The parents in both the plays played their parts according to what was expected of them during the time that they lived. Shakespeare has modelled them according to the customs of his time and although they were not exactly wrong is behaving the way they did, this proper behavior according to the norms of their time is what pushes their children away from them. Gertrude married Claudius because she needs the safety of the marriage and also is worried for the safety of her son. Her son does not see it that way. Hamlet sees it as an insult to his father’s memory, an act of treason against his filial love and even tells her not to share a bed with Claudius. Even though they both love each other dearly, they are not able to go past their actions and rectify the situation. Perhaps Hamlet would have had a different ending if Gertrude had not married Claudius or had left him when hamlet showed signs of distress. Romeo and Juliet too would have had a different ending if Juliet’s parents had put aside their pride and listened to her arguments against marrying Paris. Although it was Juliet’s decision to end her life, there can be no denying the fact that her parent’s actions played a role in it.

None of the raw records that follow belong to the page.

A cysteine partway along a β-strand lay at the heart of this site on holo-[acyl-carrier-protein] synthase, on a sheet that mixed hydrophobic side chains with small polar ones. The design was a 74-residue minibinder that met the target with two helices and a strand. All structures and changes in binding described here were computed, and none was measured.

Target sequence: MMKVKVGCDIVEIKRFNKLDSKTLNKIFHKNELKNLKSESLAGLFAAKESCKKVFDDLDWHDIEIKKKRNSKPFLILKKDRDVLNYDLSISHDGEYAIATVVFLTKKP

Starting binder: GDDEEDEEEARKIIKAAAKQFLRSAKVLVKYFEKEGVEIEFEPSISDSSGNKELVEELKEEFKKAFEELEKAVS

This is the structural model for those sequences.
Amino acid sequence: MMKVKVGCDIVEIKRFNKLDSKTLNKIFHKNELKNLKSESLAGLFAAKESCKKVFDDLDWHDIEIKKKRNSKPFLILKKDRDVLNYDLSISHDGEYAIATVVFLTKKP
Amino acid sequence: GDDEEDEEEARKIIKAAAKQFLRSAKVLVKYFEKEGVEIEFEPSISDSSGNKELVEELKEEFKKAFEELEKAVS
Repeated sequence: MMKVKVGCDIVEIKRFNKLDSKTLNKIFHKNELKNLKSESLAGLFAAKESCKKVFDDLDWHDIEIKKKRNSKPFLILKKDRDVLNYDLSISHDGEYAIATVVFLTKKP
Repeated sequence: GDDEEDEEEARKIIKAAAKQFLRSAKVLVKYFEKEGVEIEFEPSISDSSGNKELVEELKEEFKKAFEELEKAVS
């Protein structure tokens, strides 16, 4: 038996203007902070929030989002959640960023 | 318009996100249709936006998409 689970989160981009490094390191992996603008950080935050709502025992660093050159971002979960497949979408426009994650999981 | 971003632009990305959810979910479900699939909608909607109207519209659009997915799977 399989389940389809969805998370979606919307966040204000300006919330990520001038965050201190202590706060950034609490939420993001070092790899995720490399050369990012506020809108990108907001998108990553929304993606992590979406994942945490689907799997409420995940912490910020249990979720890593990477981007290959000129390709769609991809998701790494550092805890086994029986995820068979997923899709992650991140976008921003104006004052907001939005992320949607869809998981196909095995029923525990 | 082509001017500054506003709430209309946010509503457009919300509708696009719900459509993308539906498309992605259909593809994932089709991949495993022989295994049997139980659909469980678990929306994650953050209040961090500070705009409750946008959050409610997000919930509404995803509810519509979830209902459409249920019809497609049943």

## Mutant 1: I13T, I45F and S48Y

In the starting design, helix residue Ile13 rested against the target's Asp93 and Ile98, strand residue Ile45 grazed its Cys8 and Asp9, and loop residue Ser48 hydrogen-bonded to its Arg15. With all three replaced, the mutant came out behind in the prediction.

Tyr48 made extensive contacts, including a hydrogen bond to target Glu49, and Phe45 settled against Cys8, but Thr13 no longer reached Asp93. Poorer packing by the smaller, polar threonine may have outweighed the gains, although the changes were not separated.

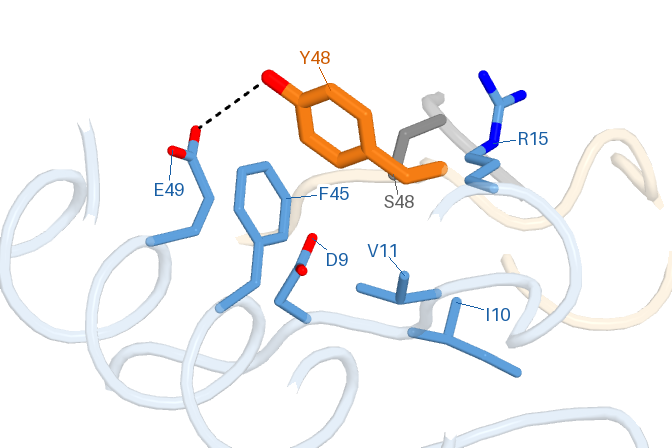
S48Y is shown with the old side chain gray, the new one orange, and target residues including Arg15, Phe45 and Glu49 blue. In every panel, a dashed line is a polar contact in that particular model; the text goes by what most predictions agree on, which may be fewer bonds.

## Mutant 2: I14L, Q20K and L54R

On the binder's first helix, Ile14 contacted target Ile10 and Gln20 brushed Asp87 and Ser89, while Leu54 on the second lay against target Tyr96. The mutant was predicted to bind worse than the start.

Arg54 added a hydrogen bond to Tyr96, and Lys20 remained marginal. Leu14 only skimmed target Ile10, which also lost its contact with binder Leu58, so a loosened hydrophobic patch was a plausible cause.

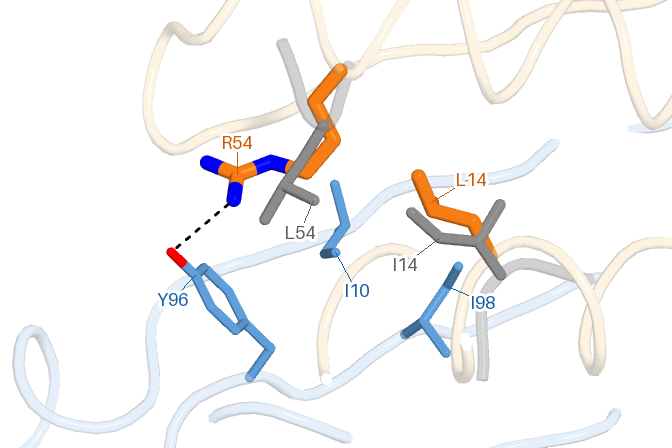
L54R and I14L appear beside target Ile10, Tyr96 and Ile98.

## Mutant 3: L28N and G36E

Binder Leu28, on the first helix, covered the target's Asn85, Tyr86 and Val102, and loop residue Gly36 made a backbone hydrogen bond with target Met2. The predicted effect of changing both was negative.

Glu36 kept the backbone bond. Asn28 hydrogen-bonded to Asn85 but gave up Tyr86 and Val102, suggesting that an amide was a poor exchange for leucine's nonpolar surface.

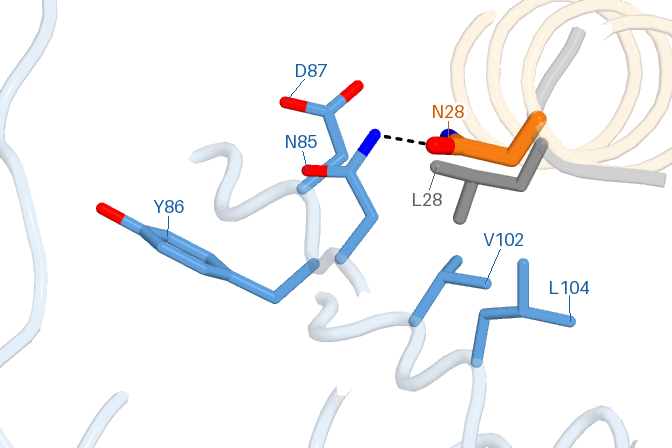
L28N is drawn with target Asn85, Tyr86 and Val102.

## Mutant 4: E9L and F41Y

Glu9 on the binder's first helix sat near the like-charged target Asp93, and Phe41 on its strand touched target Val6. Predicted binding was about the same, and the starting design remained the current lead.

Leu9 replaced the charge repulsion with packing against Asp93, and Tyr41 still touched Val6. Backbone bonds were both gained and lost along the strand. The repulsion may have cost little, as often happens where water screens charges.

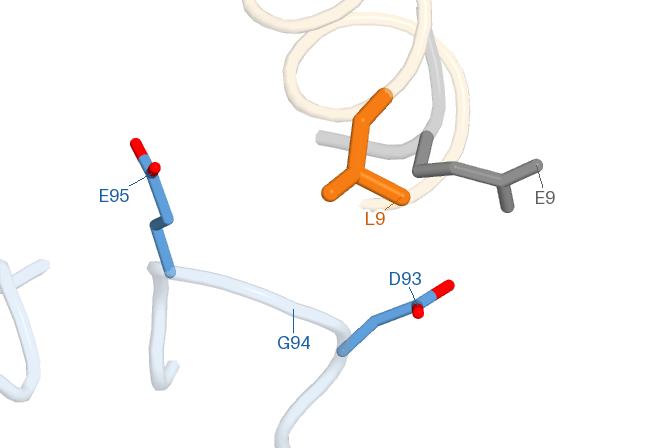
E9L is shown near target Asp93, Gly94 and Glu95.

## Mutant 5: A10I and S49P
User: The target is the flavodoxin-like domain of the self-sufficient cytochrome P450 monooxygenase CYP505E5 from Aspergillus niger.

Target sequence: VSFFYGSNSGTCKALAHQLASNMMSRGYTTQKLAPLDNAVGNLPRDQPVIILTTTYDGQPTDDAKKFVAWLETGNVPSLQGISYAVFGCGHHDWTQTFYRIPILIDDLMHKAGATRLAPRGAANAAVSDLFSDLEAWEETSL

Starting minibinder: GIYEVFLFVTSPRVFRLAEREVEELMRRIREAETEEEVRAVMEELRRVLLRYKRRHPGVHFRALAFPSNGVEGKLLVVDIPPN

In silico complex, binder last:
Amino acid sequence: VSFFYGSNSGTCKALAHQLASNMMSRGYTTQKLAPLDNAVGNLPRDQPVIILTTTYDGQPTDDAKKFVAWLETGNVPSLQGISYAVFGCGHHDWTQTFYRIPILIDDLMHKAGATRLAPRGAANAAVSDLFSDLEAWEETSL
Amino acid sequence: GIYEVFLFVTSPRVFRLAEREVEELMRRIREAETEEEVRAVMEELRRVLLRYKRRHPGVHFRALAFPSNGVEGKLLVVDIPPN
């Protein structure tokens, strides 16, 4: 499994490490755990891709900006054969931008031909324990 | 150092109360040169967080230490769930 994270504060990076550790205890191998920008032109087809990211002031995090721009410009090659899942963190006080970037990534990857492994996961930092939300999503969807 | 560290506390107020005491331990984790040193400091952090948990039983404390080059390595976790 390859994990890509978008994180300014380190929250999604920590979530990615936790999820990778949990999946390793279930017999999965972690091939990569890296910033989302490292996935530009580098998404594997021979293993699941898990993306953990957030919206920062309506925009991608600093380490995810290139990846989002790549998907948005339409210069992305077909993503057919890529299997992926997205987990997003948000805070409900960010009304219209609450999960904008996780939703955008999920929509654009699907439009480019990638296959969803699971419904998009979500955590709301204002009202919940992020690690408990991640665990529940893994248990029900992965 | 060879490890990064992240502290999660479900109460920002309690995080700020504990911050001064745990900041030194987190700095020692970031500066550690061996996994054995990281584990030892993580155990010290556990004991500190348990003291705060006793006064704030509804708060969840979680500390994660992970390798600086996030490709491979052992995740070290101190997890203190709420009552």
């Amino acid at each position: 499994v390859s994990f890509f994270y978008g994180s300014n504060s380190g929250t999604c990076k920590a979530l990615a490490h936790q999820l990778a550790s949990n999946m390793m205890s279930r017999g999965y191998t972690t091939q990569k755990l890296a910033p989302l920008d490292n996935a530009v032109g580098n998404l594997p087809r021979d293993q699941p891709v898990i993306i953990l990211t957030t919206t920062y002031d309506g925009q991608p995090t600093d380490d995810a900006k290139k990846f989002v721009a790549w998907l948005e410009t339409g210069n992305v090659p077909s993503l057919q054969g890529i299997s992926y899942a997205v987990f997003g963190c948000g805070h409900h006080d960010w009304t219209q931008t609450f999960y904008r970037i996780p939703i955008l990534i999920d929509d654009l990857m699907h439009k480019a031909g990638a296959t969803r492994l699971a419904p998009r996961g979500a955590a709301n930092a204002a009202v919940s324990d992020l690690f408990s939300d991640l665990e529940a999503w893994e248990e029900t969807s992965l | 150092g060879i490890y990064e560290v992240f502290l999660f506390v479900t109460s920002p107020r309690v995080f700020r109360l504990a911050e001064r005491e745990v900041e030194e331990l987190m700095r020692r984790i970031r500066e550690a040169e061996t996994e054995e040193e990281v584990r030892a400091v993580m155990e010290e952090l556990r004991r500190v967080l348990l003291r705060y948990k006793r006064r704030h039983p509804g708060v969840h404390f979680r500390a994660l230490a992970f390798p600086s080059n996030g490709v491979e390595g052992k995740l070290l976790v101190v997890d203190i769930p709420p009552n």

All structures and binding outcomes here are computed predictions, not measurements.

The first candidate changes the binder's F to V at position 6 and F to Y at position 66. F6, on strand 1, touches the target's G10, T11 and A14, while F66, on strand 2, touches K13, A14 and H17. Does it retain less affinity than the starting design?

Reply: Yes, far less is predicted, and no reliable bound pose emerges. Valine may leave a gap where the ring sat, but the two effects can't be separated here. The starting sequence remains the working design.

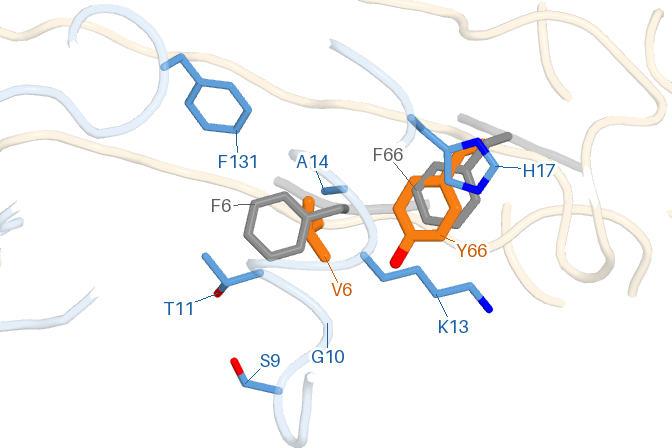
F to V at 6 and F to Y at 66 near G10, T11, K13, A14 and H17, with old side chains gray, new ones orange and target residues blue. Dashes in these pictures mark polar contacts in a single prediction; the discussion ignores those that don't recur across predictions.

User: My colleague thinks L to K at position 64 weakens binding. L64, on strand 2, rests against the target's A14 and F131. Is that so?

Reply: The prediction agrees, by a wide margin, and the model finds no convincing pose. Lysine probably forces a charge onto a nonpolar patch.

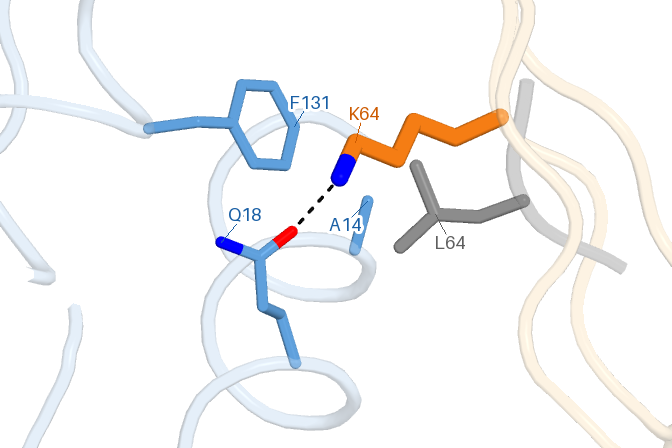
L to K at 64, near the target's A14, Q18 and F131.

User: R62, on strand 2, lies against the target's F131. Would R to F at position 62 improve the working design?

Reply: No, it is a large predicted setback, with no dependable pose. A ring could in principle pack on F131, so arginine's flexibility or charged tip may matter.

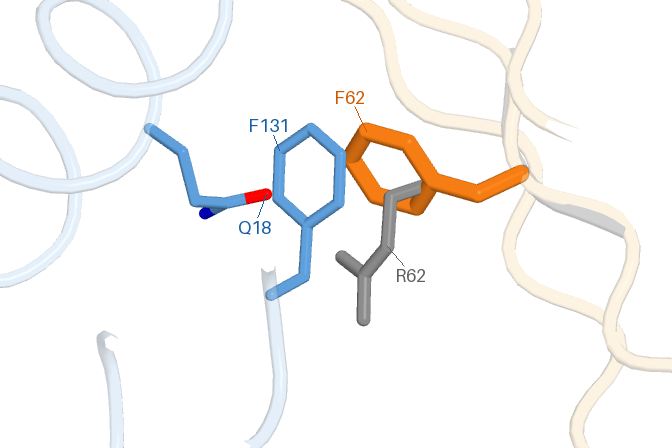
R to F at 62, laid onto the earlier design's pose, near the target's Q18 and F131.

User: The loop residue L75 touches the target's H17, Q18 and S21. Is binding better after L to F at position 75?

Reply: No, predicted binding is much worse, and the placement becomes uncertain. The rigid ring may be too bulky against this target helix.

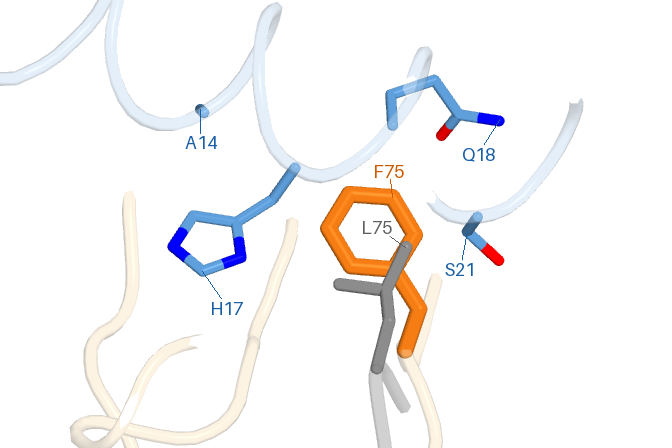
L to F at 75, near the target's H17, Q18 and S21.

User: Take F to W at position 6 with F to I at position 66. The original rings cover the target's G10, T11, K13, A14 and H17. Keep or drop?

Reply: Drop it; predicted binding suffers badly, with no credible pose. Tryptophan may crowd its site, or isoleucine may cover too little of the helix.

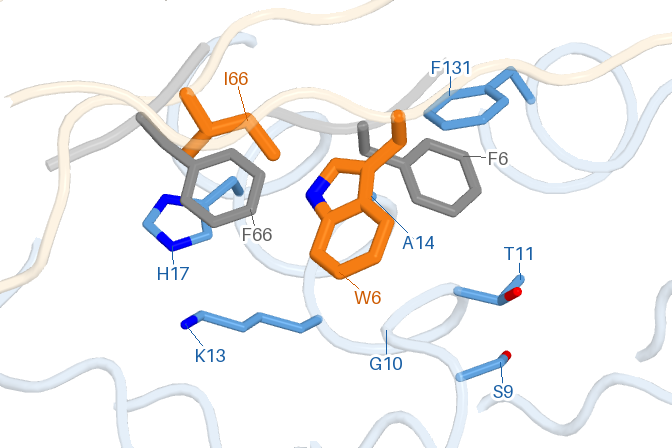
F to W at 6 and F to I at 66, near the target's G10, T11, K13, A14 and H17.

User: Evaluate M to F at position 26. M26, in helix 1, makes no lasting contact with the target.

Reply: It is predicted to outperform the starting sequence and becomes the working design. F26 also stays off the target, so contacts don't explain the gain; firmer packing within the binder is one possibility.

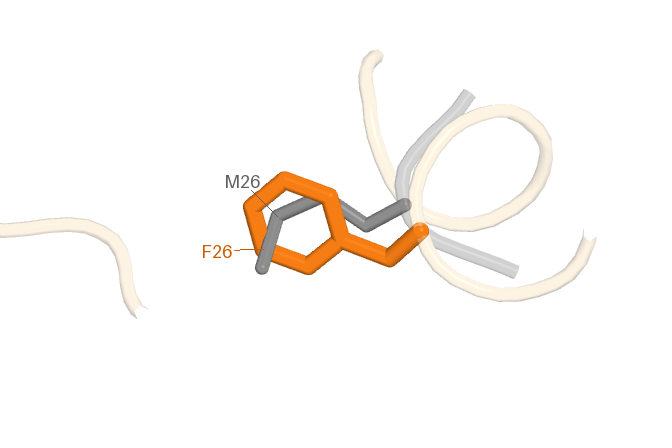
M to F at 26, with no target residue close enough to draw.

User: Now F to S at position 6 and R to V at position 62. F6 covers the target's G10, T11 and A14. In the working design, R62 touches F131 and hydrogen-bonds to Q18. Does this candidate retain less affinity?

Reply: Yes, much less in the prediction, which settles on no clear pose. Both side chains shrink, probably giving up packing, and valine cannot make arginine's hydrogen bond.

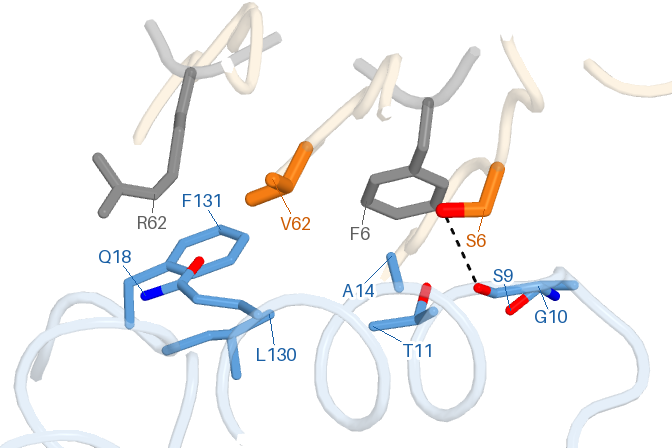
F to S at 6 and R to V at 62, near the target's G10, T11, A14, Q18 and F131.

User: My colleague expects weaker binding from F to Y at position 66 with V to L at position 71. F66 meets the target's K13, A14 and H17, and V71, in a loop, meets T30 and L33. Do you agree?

Hamlet’s and Juliet’s actions throughout the plays are a result of their parents’ decisions. Their actions are rebellion against what their parents thought was right. Both Hamlet and Juliet do not share a normal relationship with their parents. Gertrude, Hamlet’s mother and Lord and lady Capulet, Juliet’s parents are not bad people, they are individuals who act according to the norms of their days. Gertrude is worried about the safety of her station as well as that of her sons while the Capulets only want Juliet to marry someone good and be happy. They are however bad parents-they really do not think about how their decisions affect their children-it is this formal nature and the inability to talk it out between themselves that creates a wedge between them and causes their children to act out in ways that are different from their normal behaviors. Although the parents in both the plays love their children it is not shown clearly by them owing to the restrictions of their time. The rift that the distance eventually causes is what leads to the tragic ends of the protagonists in the plays.
Works Cited
Shakespeare, William. “The Complete Works of William Shakespeare”. shakespeare.mit.edu. n.d. Web. 23 April 2015.